Me, Dylan, Amanda and James returned from the islands and being required to stay a night there we headed to the Big Easy hostel. Oh man, whilst the layout and the food were good it was packed full of the kind of English people I spend my time at home avoiding. A girl crying in the dorm over boys with her mates, a couple having a shouting match at 10pm, people turning the lights on after others have gone to sleep, people unable to comprehend that there mate is not coming out and asking him literally 50 or so times and then 2 people getting frisky in the room at 5am and then walking around it naked….honestly, I don’t want to see all that.
The town itself is basically just full of drunk or hungover tourists wandering around in their swimwear. It may as well be some horrible European beach resort.
On the plus side I did catch up with a friend at Mick n Craig’s which was nice and chill and after went for tasty pizza at Rainy Seasons Pizza with the gang.
Next up I decided to throw away all geographical logic and head to Kratie with Amanda and Dylan. They were off to Laos next so one last place with them! It’s a 10 hour bus ride there so first night we just took it easy after arriving.
The second day we went for the main event, the reason to go to Kratie, Irrawaddy River Dolphin’s!!!! You travel by tuk tuk for maybe 30 to 40 minutes to the spot, where you pay of a boat to take you out. We pretty much saw Dolphins appear straight away which was awesome, and then the boat too us around a small part of the river for about an hour where we spotted many more as they popped up and down. They are very endangered, I thin between 80 to 90 left in Cambodia, so it was pretty special to see them.
Asides from that we didn’t do much else in Kratie apart from watch the sunset over the Mekong, which was lovely, and eat food at Tokae restaurant which seems to be the popular one for the backpacker and western tourist crowd.
So having traveled all the way from Da Lat with Amanda and Dylan with only a couple days break apart it was time to say farewell to them! I look forward to catching them again in the future!
My next port of call was Koh Kong, which required doing the reverse of the journey to Sihanoukville and staying a night there.
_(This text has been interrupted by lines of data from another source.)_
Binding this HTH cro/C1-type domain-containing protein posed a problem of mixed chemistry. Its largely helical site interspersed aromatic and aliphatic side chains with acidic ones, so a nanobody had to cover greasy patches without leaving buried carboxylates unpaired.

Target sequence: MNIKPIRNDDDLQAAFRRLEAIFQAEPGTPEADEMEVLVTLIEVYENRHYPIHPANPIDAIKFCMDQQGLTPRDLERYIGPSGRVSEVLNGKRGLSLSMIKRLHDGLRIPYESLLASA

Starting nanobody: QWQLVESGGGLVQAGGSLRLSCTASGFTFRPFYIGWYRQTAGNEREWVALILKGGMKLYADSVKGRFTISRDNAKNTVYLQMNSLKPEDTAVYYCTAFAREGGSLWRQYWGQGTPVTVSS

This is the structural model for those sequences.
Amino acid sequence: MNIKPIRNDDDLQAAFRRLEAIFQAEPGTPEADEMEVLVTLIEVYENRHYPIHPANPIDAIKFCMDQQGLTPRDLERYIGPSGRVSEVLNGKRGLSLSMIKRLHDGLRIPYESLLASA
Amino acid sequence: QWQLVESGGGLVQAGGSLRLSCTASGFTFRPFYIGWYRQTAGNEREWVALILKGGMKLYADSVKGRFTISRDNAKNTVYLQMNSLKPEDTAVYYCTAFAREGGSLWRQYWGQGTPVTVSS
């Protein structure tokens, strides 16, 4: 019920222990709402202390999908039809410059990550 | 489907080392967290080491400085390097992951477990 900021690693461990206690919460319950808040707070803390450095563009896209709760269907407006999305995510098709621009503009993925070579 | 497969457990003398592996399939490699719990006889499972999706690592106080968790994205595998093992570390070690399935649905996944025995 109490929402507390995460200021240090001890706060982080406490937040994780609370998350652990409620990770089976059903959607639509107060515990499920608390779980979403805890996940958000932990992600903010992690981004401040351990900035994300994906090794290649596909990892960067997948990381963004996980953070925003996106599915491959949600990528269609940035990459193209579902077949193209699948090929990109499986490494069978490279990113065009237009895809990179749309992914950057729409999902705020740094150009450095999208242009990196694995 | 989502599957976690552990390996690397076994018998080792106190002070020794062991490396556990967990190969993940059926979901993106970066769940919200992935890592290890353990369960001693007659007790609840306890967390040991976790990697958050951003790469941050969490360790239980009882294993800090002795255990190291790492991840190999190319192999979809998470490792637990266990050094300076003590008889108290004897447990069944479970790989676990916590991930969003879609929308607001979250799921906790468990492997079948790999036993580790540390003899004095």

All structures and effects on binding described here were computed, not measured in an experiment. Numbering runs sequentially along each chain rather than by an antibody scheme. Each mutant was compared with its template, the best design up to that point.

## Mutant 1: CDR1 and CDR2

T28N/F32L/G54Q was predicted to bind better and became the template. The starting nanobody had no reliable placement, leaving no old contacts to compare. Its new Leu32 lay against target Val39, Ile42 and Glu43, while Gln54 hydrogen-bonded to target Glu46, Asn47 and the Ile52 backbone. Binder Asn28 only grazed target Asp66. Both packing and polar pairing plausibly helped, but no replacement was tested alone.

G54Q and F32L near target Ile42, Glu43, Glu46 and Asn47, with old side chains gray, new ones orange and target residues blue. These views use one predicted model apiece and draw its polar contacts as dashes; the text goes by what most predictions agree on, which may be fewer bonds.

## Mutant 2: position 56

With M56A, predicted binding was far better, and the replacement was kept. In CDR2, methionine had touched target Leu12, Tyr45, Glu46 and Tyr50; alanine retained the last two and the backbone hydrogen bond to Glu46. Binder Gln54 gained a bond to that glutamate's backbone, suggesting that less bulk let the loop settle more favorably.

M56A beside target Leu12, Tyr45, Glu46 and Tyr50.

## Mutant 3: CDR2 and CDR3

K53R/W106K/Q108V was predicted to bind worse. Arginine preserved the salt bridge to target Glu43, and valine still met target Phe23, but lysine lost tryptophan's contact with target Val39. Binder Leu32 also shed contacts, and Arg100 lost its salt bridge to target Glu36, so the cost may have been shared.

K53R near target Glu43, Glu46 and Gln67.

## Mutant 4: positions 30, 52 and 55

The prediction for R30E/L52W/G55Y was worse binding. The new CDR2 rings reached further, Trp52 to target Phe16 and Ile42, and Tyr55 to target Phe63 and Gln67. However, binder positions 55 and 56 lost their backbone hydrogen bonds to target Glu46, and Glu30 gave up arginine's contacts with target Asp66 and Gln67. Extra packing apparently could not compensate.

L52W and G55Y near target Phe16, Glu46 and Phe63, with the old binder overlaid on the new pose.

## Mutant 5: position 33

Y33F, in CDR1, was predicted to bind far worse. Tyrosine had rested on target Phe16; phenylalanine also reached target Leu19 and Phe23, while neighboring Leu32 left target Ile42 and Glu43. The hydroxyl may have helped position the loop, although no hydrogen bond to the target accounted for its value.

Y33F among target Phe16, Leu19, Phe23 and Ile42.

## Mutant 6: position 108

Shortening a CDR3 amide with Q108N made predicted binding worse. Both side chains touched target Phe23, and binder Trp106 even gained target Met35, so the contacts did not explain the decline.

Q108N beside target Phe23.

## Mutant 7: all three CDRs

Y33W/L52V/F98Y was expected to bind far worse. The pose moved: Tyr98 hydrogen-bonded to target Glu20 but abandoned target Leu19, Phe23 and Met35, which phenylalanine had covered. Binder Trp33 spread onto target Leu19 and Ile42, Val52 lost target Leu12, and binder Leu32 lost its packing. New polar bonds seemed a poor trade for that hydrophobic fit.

I elected to go to Mick n Craigs and basically hide all evening in a private room rather than a face a dorm room again in that city! Hopped on a bus first thing in the morning and headed for Koh Kong, a much quieter place.
Asides from the litter that plagues all of Cambodia, and a few of the Pattaya crowd doing visa runs from Thailand, Koh Kong is a pretty pleasant little sleepy town. There’s not much to do in the town itself, rally it’s to be used as a base to explore the surrounding area. I stayed at Ritty’s guesthouse, he has a reputation as being reliable for trips in the area. First night I just chilled out and then on the second day I took a boat trip to Koh Kong island which was great.
I was om the trip with an Israeli guy and a German couple (all older than me). We were taken by 2 locals by boat for about 2 hours to reach Koh Kong island, where we were the only people in sight, apart from the local fishing boats! We didn’t see another soul on the island, it was amazing!
We spent about 3 and a half hours on the beach, including a BBQ dinner the 2 guides made for us. I had vegetables, rice and fruit, the other’s also had fish.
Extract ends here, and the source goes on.